Wednesday, October 9, 2013

"The Central Planning Solution to Evil"

Sultan Knish writes from a perspective that, as a Libertarian, I don't always agree with.....but his writing skills and point of view on the gun control lobby are second to none. His entire piece is not only worth reading, it's worth framing on your wall. Please go read the entire piece. Selected excerpts below:


The gun issue is about solving individual evil through central planning in a shelter big enough for everyone. A Gun Free Zone where everyone is a target and tries to live under the illusion that they aren't. A society where everyone is drawing peace signs on colored notepaper while waiting under their desks for the bomb to fall.

That brand of control isn't authority, it's authority in panic mode believing that if it imposes total zero tolerance control then there will be no more shootings. And every time the dumb paradigm is blown to bits with another shotgun, then the rush is on to reinforce it with more total zero control tolerance.
Zero tolerance for the Second Amendment makes sense. If you ban all guns, except for those in the hands of the 708,000 police officers, some of the 1.5 million members of the armed forces, the  security guards at armored cars and banks, the bodyguards of celebrities who call for gun control,  and any of the other people who need a gun to do their job, then you're sure to stop all shootings.

But this isn't really about stopping shootings; it's about the belief that the problem isn't evil, but agency, that if we make sure that everyone who has guns is following government orders, then control will be asserted and the problem will stop.

It's the central planning solution to evil.

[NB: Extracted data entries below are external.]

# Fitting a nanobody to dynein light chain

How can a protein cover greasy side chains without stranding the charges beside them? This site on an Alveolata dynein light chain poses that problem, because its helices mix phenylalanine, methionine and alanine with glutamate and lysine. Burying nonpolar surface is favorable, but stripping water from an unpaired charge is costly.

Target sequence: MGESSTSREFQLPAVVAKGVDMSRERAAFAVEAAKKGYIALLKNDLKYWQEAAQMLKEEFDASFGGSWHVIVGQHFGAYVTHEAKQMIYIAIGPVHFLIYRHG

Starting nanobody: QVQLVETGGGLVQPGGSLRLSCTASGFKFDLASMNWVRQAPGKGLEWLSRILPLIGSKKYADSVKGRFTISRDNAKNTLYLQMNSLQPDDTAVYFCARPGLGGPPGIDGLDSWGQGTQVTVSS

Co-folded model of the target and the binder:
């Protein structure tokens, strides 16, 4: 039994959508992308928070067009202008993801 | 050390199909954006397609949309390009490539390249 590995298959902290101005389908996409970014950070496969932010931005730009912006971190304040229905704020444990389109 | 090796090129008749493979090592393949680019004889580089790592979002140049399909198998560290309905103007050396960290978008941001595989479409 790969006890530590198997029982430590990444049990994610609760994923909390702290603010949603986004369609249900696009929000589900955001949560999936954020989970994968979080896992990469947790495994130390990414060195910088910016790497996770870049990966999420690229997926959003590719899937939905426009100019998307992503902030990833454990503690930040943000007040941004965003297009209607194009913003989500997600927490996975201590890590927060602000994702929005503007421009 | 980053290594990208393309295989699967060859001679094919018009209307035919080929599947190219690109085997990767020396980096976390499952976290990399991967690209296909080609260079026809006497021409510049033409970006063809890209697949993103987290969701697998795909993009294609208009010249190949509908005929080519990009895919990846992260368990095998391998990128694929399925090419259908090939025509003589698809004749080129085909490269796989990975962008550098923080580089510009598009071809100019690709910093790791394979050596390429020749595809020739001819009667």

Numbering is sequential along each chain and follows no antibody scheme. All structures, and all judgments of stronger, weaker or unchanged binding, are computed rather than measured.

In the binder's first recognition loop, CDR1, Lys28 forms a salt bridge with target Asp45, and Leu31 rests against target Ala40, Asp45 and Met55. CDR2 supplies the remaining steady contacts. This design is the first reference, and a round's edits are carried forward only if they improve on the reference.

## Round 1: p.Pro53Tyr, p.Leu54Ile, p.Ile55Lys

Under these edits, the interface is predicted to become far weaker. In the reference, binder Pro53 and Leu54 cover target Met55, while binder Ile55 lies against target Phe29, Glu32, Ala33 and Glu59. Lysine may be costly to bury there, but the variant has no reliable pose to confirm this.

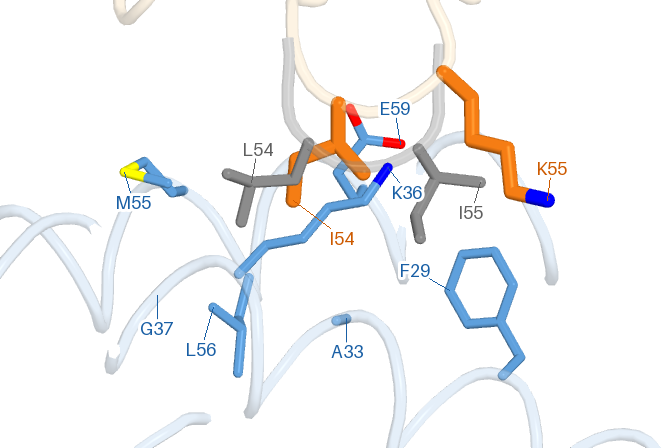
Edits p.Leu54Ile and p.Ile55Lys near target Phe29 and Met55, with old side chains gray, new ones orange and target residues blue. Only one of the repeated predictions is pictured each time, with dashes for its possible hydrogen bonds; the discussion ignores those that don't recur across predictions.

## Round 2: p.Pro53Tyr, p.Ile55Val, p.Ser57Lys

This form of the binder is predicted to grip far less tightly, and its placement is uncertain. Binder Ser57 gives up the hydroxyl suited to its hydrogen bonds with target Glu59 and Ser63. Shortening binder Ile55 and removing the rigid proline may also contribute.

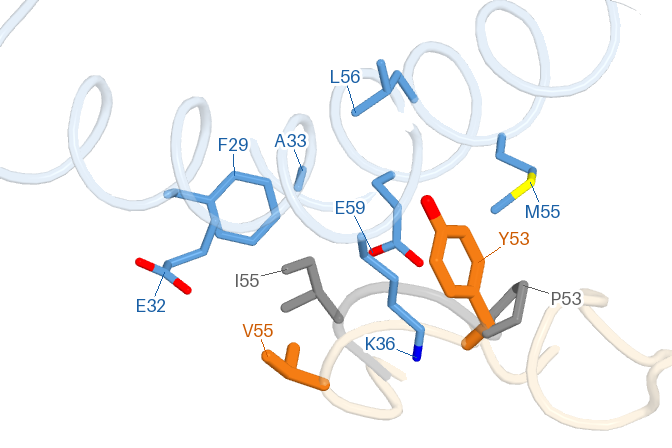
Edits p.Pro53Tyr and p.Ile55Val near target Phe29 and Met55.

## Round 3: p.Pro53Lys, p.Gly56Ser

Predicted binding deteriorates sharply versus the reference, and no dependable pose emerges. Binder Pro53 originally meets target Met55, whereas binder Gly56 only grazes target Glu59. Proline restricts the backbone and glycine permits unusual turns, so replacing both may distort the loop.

Gun control does not control guns, it gives the illusion of controlling people, and when it fails those in authority are able to say that they did everything that they could short of giving people the ability to defend themselves.

The question is the old elemental one about government control and individual agency. And tragedies like the one that just happened take us back to the equally old question of whether individual liberty is a better defense against human evil than the entrenched organizations of government.

Do we want a society run by kings and princes who commit atrocities according to a plan for a better society, or by peasants with machine guns? The kings can promise us a world without evil, but the peasant with a machine gun promises us that we can protect ourselves from evil when it comes calling.

It isn't really guns that the gun controllers are afraid of; it's a country where individual agency is still superior to organized control, where the trains don't run on time and orders don't mean anything. It's afraid of individual power.